Part of Advances in Neural Information Processing Systems 19 (NIPS 2006)

Bibtex Metadata Paper


Kyung-ah Sohn, Eric Xing


We present a new statistical framework called hidden Markov Dirichlet process (HMDP) to jointly model the genetic recombinations among possibly infinite number of founders and the coalescence-with-mutation events in the resulting genealogies. The HMDP posits that a haplotype of genetic markers is generated by a sequence of recombination events that select an ancestor for each locus from an unbounded set of founders according to a 1st-order Markov transition process. Conjoining this process with a mutation model, our method accommodates both between-lineage recombination and within-lineage sequence variations, and leads to a compact and natural interpretation of the population structure and inheritance process underlying haplotype data.

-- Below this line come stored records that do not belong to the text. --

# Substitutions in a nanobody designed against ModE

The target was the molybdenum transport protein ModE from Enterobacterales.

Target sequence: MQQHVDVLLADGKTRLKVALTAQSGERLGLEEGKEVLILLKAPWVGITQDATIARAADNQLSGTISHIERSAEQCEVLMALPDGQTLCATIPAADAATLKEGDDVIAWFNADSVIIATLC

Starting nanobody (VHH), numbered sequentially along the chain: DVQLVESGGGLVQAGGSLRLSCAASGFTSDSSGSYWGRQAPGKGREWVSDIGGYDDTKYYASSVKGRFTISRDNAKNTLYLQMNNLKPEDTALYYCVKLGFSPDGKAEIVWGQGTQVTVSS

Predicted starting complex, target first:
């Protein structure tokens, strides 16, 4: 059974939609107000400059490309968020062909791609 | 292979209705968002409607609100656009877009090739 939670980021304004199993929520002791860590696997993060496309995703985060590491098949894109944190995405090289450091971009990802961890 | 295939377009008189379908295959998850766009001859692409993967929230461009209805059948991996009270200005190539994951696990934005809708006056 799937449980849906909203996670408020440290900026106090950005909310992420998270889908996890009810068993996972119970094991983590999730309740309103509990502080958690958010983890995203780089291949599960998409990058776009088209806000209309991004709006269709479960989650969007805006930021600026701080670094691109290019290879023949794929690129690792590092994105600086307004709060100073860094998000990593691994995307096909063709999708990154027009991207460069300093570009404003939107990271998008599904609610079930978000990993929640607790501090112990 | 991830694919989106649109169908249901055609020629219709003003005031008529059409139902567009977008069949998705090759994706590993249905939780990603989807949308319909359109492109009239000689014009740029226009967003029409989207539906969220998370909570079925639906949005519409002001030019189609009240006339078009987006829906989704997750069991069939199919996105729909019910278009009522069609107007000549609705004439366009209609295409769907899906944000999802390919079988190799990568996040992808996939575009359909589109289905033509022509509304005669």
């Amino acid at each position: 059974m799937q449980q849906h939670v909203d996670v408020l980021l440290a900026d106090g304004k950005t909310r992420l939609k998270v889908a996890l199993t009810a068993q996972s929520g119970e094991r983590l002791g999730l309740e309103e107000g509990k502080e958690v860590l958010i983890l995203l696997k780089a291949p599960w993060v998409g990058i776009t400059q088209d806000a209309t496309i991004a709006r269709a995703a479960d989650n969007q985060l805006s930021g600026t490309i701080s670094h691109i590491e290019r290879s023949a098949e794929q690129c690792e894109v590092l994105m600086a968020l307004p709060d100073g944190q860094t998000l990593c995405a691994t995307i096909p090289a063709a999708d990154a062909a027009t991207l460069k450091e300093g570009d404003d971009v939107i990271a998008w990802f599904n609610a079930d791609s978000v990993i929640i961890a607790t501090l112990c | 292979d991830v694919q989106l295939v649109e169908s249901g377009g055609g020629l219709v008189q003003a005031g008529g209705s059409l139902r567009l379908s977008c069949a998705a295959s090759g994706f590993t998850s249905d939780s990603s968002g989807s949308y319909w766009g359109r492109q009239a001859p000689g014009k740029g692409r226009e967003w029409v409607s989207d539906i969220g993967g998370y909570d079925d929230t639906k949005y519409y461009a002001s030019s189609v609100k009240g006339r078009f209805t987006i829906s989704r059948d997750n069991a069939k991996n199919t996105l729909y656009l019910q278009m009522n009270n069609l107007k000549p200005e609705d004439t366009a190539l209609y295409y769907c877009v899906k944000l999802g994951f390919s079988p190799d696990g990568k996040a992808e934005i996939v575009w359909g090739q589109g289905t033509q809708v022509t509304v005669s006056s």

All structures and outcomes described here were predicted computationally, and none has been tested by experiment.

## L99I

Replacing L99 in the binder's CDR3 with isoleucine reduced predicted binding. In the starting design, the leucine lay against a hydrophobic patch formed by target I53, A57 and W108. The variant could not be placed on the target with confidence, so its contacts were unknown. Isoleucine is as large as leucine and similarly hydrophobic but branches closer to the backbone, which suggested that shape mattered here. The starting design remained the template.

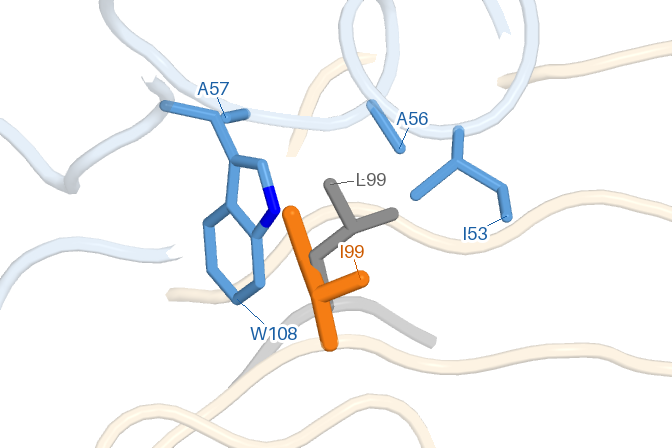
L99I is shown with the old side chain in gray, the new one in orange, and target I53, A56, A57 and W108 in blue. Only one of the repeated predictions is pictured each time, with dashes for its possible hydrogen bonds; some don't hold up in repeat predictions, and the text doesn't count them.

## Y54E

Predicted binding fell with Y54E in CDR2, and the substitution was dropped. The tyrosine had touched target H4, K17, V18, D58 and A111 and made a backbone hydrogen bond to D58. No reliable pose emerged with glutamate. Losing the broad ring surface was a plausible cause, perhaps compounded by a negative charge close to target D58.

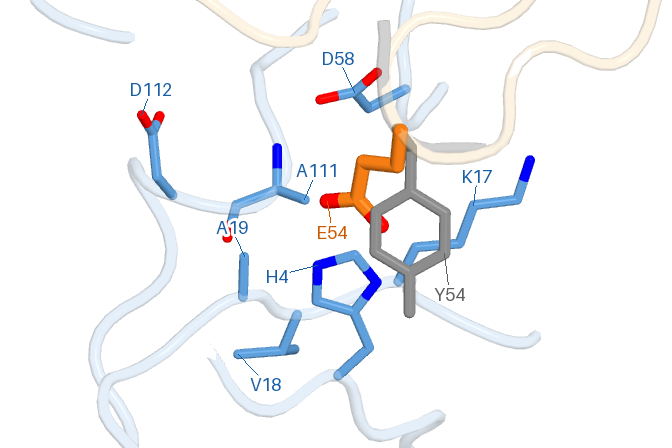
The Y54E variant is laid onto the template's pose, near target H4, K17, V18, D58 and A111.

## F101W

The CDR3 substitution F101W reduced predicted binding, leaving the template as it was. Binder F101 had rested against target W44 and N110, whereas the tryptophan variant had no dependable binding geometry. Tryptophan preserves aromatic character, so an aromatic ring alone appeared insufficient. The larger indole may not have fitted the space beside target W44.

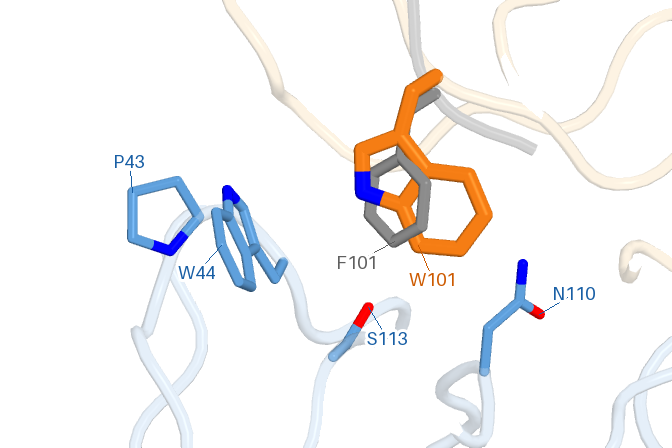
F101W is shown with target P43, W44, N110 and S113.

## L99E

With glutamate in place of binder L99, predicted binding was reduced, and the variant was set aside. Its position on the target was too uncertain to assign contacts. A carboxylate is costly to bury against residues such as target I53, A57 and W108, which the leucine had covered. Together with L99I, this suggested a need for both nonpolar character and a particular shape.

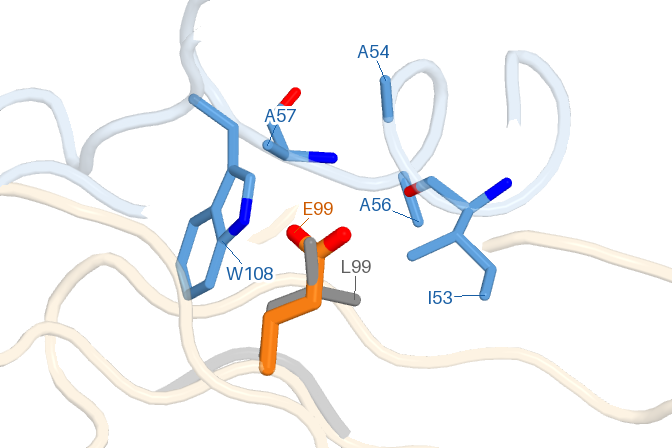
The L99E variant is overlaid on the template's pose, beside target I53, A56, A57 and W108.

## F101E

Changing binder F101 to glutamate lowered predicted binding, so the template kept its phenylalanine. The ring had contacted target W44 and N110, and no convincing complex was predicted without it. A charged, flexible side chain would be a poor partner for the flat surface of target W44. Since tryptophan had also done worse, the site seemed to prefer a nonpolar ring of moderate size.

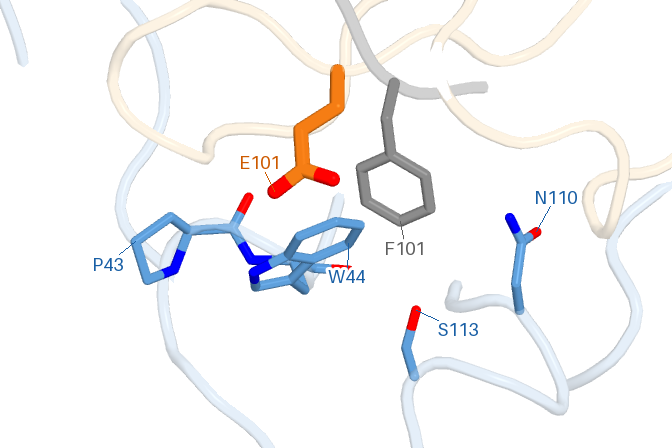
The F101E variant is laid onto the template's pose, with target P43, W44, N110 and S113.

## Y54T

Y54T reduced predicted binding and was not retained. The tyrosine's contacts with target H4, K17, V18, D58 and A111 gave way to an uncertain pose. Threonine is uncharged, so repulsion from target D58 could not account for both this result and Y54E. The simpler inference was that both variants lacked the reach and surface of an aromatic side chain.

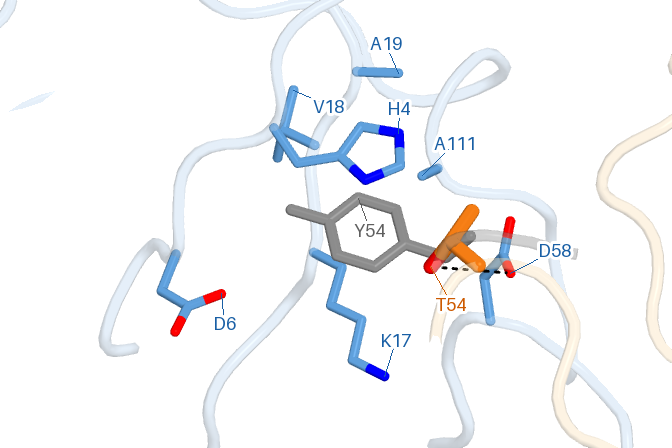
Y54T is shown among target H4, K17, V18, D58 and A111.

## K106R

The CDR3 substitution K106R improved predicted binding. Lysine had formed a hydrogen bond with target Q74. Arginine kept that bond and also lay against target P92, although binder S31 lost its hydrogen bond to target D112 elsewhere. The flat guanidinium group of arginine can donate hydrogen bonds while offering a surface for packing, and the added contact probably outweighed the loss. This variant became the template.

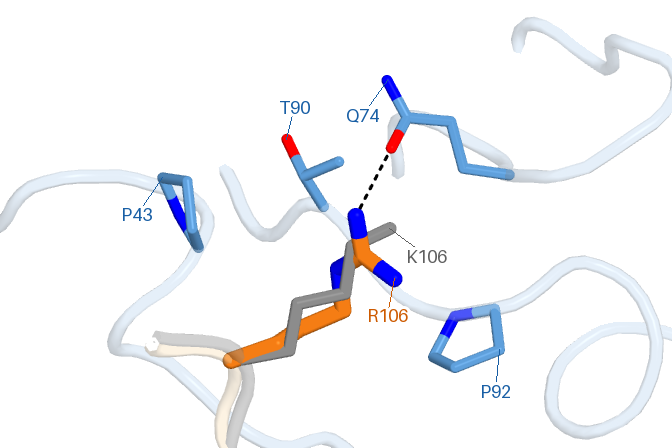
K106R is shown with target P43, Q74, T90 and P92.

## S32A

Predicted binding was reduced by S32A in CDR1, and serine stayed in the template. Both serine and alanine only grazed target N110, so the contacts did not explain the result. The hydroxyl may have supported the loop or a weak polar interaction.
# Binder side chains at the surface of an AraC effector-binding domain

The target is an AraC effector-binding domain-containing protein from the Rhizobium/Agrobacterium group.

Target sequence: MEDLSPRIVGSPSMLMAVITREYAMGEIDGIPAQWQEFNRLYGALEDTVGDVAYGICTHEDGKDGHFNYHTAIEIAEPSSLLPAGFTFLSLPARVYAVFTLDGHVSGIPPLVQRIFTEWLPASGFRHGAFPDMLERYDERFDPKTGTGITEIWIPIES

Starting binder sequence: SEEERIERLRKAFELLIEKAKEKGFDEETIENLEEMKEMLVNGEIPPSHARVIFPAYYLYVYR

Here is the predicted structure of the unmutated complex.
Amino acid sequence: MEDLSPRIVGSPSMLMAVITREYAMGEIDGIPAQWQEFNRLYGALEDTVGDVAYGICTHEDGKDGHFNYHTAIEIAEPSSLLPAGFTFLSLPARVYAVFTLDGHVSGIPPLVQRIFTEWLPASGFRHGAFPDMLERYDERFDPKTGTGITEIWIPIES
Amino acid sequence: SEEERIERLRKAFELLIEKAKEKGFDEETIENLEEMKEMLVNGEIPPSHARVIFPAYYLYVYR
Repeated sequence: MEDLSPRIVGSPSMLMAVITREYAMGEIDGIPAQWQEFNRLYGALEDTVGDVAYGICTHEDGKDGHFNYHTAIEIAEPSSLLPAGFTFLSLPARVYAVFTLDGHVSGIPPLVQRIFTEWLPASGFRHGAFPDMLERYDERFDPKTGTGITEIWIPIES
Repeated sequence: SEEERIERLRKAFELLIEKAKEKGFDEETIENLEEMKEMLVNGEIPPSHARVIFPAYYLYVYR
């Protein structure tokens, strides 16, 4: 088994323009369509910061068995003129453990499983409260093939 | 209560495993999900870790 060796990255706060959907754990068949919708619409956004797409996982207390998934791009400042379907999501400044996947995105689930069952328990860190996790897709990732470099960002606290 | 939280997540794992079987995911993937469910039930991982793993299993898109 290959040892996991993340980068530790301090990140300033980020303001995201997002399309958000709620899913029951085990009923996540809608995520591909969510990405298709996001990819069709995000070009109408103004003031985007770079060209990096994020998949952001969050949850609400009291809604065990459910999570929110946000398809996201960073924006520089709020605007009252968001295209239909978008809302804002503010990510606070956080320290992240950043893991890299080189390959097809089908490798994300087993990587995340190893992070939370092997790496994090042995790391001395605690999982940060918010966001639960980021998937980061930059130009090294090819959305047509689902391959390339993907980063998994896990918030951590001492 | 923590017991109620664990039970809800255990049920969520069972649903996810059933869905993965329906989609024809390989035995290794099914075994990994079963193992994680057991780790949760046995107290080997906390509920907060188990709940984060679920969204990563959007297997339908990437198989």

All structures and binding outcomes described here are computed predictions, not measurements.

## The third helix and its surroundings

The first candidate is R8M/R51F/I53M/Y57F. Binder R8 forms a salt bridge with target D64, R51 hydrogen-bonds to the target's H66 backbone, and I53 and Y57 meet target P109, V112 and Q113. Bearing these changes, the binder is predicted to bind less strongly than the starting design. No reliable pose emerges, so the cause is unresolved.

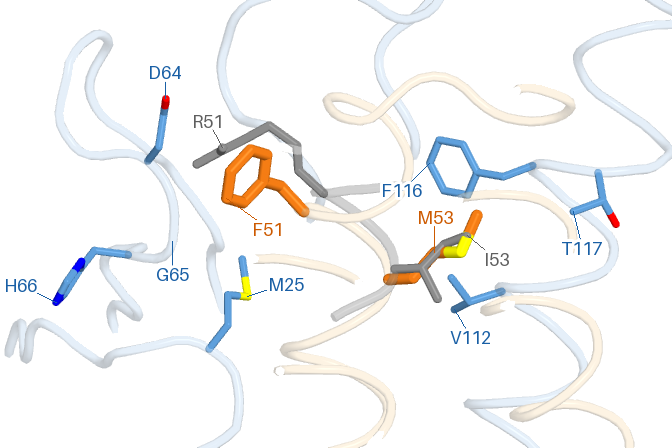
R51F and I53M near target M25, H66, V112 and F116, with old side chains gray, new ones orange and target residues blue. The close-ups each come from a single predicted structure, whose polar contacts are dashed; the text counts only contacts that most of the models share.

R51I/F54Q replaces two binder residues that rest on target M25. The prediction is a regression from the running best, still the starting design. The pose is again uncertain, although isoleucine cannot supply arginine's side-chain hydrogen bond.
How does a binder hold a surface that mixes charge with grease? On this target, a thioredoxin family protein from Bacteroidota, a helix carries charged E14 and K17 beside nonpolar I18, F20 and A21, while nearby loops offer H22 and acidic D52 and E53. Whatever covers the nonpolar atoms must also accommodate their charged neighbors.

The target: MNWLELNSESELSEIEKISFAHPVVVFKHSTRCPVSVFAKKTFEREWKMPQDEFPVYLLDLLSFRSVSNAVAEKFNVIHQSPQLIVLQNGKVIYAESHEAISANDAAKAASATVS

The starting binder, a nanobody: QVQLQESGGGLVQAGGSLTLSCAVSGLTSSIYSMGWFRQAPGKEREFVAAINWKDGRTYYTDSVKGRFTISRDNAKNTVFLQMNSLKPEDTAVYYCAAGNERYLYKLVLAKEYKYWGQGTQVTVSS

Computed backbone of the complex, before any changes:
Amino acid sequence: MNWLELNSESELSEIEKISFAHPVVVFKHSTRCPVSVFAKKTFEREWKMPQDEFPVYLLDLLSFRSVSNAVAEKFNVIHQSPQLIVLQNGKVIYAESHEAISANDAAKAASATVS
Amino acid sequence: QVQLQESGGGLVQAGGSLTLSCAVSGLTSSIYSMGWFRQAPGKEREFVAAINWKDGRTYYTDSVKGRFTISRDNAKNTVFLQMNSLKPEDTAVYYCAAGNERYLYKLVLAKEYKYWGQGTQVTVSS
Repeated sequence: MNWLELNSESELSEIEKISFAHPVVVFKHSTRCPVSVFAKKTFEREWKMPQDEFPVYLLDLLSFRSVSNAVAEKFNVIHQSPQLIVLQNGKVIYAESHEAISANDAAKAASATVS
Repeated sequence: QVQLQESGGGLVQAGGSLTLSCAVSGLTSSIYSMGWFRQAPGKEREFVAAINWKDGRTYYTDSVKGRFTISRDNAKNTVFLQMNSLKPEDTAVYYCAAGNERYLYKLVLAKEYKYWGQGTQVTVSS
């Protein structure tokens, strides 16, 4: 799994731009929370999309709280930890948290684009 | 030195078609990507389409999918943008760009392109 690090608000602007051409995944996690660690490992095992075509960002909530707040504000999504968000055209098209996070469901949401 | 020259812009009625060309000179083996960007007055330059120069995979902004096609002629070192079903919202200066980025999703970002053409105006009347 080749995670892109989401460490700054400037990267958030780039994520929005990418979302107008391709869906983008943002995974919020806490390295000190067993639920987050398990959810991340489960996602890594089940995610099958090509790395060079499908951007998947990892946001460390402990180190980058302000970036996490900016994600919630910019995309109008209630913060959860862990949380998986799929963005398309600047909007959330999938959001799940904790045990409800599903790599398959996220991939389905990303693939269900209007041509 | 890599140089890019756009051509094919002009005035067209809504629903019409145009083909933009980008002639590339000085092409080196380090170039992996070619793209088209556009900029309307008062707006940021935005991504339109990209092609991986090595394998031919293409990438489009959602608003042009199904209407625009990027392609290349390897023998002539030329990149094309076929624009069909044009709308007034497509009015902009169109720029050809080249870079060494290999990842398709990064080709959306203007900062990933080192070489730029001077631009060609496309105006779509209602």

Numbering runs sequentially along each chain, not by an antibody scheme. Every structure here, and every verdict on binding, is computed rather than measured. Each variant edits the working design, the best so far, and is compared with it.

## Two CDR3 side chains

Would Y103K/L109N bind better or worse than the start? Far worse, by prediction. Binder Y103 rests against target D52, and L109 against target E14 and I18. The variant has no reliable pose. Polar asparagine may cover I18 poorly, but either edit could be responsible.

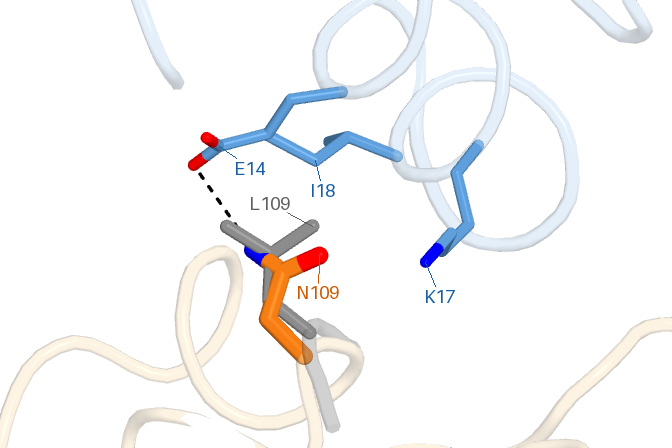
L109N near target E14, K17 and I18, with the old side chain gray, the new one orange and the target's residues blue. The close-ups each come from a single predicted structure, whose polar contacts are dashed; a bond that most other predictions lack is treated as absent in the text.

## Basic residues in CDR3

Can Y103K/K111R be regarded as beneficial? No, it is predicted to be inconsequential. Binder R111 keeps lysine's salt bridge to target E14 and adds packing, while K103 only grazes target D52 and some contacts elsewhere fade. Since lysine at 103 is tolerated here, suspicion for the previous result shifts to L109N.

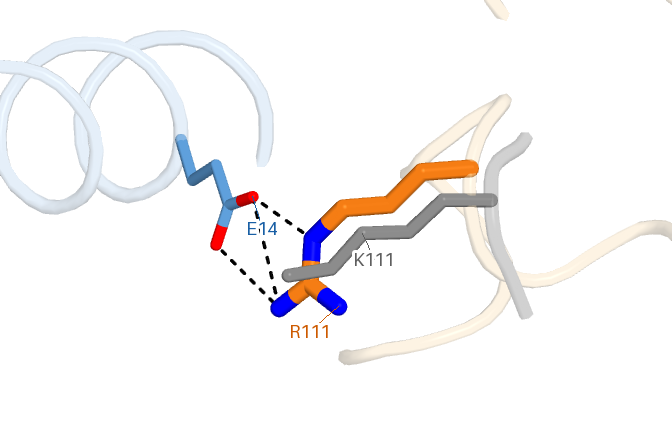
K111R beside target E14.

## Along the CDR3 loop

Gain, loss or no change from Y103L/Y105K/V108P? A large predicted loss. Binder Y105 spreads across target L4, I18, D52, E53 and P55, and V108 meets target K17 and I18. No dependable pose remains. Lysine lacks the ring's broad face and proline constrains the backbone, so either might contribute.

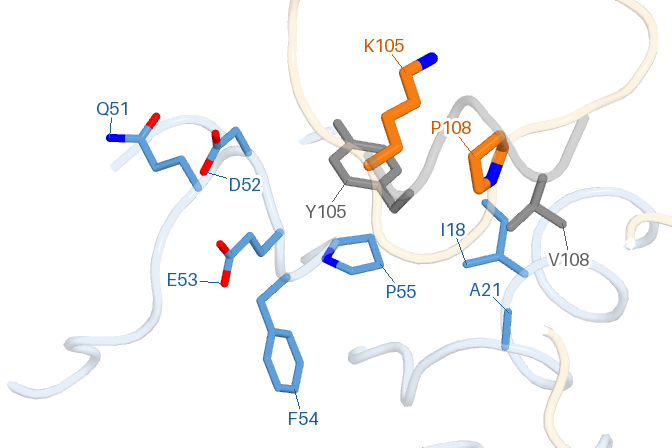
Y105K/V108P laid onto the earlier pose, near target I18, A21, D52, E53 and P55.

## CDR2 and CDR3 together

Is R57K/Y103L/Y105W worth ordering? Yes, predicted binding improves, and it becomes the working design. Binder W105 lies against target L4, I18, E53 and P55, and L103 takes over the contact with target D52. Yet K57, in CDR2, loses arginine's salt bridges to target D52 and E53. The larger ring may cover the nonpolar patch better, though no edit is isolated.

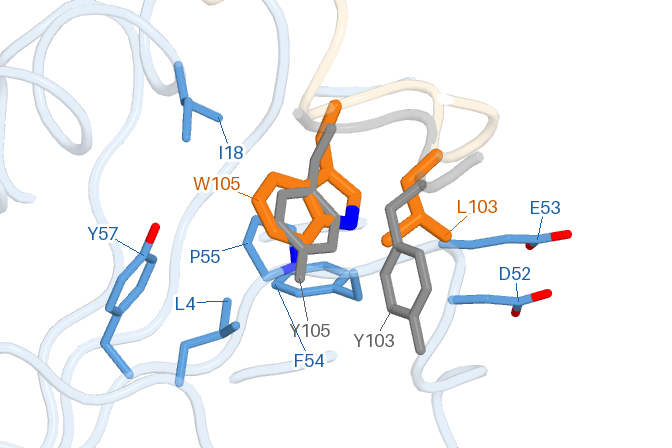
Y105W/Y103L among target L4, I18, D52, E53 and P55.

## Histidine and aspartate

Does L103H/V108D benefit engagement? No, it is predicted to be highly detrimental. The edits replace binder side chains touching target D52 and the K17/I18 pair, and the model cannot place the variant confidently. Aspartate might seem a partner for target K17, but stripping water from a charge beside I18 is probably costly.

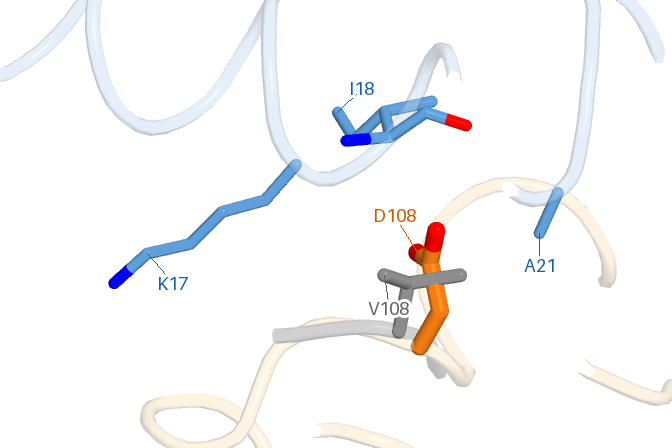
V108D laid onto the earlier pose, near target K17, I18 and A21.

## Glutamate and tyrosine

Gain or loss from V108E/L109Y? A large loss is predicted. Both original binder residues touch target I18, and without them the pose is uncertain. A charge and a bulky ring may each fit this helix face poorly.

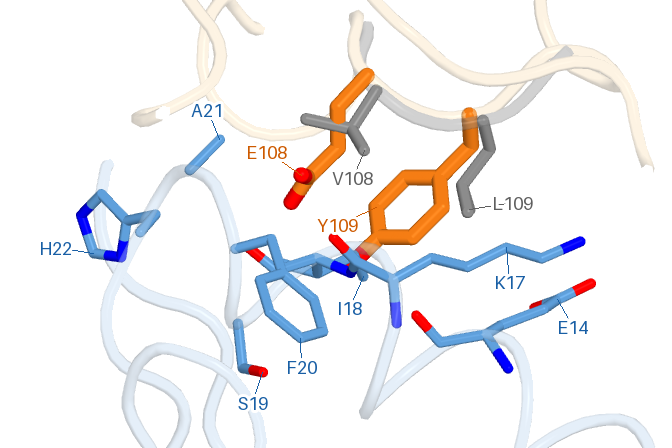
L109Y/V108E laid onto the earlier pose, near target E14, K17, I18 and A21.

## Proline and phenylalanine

We have developed an efficient sampling algo rithm for HMDP based on a two-level nested Polya urn scheme. On both simulated and real SNP haplotype data, our method performs competitively or significantly better than extant methods in uncovering the recombination hotspots along chromosomal loci; and in addition it also infers the ancestral genetic patterns and offers a highly accurate map of ancestral compositions of modern populations.